## The records

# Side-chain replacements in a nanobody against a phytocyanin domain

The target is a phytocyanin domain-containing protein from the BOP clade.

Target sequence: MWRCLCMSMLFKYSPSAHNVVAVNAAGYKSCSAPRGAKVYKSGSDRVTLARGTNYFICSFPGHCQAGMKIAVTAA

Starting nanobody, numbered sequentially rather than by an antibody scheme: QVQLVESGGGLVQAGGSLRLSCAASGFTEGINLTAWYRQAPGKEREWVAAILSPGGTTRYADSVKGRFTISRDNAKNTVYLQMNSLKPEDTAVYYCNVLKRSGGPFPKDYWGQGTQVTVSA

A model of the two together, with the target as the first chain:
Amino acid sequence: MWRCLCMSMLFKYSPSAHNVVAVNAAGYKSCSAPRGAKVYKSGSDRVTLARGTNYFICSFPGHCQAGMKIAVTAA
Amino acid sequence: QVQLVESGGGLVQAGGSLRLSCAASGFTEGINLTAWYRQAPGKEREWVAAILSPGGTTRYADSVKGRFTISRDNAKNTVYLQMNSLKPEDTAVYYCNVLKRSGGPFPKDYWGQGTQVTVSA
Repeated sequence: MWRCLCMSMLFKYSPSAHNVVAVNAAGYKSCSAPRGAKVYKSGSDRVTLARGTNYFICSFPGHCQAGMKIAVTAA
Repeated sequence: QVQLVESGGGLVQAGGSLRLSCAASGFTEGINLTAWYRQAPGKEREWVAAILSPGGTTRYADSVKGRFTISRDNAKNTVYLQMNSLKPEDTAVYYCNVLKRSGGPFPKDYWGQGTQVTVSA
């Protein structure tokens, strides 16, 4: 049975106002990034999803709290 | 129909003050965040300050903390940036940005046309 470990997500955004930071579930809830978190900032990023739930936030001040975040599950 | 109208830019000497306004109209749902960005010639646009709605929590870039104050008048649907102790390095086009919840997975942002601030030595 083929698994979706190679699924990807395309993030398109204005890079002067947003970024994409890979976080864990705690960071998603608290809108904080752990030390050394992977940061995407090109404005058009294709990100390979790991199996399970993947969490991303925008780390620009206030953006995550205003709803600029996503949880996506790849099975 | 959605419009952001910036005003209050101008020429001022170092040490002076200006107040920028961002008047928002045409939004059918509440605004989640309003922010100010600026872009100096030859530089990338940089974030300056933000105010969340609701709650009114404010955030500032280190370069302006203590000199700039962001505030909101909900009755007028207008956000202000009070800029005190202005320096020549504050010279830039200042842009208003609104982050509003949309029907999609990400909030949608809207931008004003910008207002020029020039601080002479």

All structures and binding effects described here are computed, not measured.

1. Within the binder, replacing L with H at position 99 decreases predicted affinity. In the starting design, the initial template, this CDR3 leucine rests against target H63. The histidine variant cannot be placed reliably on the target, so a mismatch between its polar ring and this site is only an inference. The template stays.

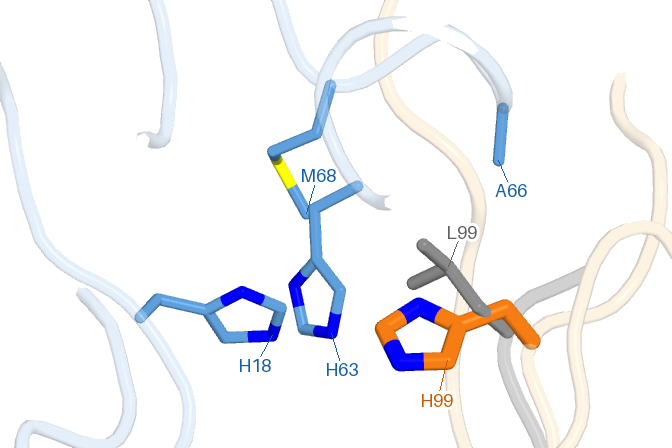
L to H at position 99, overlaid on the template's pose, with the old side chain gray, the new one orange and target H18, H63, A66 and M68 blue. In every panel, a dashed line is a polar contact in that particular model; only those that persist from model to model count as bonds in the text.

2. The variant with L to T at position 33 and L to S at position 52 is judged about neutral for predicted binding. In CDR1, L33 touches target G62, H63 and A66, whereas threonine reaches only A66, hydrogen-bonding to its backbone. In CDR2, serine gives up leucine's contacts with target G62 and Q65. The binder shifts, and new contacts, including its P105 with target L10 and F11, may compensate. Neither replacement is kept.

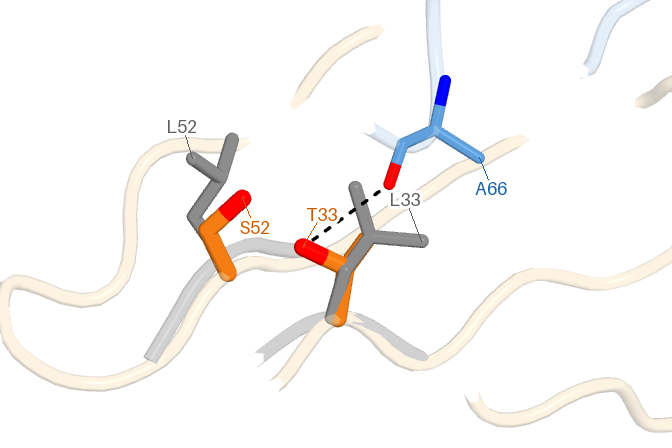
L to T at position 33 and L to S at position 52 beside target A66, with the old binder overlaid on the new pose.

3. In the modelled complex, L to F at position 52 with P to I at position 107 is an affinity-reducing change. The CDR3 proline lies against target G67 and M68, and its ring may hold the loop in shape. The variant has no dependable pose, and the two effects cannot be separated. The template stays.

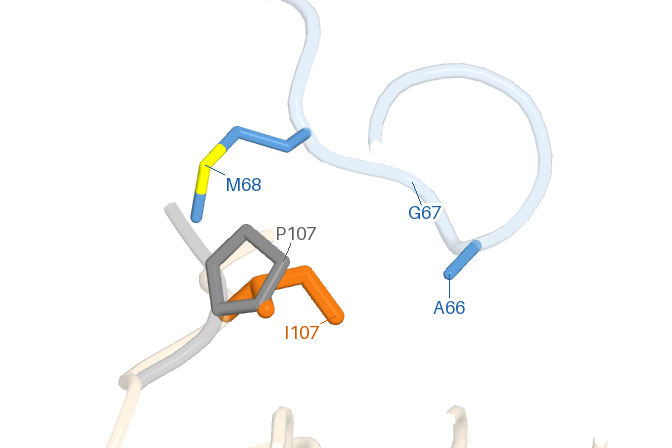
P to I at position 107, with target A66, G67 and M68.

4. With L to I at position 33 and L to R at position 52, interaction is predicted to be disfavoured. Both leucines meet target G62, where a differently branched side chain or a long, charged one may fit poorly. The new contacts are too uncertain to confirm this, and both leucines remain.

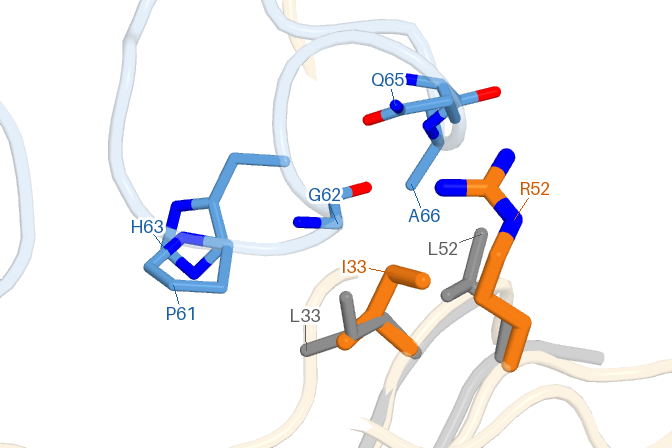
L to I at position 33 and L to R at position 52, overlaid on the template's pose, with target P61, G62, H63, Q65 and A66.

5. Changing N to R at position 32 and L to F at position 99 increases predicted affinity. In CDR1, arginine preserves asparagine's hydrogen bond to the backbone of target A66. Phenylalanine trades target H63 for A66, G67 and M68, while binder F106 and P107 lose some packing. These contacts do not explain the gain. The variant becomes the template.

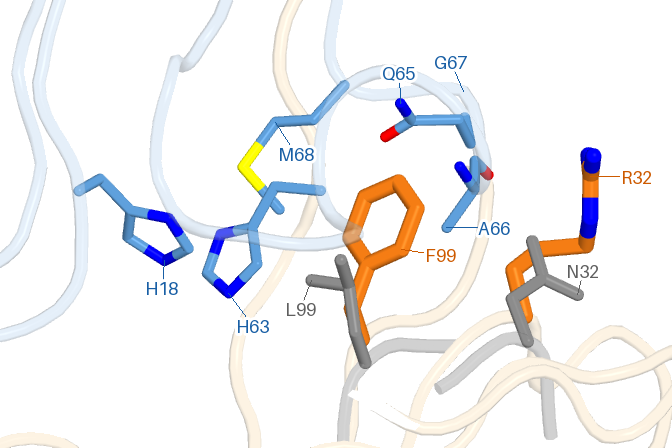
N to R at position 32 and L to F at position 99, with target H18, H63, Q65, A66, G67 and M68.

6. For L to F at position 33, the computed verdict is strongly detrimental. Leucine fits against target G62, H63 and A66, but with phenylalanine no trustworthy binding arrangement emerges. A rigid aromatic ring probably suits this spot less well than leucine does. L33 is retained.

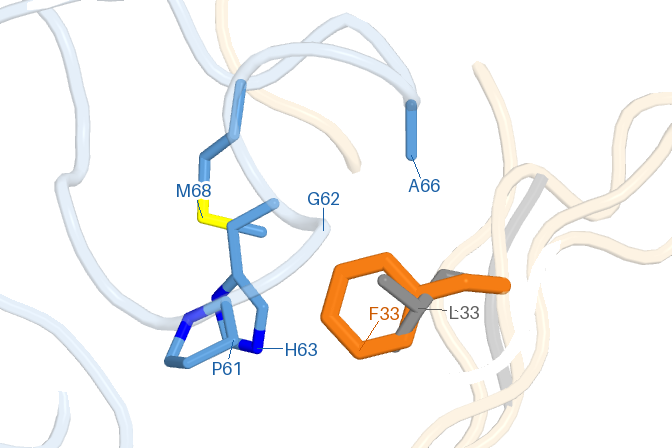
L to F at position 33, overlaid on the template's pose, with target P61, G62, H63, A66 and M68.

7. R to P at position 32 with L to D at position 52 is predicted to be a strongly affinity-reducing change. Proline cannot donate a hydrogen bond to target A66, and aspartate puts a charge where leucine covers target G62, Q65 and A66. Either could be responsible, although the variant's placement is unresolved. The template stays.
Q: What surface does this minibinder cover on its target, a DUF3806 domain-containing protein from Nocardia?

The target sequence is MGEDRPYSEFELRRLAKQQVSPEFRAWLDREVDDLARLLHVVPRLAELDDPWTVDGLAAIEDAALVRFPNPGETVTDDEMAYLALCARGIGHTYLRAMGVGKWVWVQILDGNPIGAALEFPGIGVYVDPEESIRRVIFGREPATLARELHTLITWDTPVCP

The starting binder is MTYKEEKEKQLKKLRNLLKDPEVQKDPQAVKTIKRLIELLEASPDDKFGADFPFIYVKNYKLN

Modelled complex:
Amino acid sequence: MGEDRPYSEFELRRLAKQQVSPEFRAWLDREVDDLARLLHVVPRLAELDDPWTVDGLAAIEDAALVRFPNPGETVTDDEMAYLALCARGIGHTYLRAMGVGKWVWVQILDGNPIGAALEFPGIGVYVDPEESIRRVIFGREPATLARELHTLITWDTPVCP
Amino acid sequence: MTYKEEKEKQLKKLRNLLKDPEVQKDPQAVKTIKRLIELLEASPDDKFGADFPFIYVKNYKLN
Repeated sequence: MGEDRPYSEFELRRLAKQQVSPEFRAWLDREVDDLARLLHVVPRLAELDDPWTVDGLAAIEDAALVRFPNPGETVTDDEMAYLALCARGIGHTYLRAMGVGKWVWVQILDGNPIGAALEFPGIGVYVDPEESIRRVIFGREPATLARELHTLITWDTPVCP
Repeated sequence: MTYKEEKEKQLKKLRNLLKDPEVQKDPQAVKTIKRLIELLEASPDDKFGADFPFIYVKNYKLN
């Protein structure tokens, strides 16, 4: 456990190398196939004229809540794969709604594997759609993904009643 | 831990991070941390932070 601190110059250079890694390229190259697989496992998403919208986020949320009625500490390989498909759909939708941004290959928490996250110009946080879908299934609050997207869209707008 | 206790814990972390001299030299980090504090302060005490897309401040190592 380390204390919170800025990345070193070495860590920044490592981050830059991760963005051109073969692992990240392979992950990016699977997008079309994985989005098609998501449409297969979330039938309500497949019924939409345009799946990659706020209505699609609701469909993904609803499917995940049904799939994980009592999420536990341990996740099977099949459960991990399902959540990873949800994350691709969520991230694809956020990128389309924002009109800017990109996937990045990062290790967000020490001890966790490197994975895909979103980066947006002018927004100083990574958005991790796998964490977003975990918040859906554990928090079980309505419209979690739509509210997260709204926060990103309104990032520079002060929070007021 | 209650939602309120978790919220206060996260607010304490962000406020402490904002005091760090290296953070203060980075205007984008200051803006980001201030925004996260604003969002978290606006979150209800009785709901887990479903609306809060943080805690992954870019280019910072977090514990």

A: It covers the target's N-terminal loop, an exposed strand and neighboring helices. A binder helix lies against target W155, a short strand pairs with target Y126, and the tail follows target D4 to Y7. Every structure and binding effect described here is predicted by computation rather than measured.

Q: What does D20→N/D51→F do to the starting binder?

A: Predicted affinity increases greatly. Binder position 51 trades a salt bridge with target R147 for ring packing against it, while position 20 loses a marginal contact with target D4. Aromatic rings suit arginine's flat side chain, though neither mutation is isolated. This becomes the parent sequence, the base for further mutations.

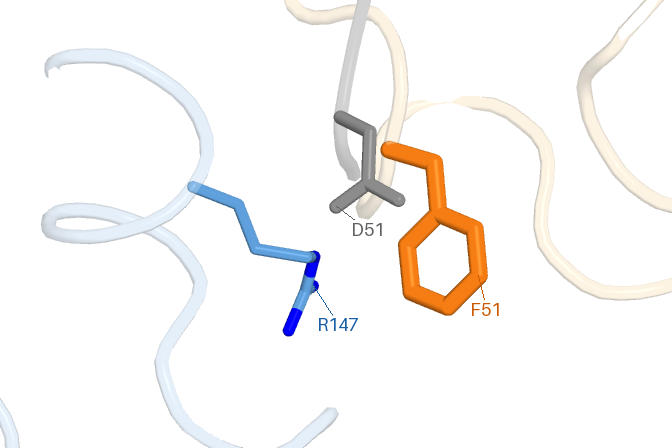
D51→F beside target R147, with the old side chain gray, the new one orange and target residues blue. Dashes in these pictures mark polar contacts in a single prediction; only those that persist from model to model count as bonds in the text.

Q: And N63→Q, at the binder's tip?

## Work item
Go through the entries and filter for lines holding the word "What"; copy each match.

## Response box
Q: What surface does this minibinder cover on its target, a DUF3806 domain-containing protein from Nocardia?
Q: What does D20→N/D51→F do to the starting binder?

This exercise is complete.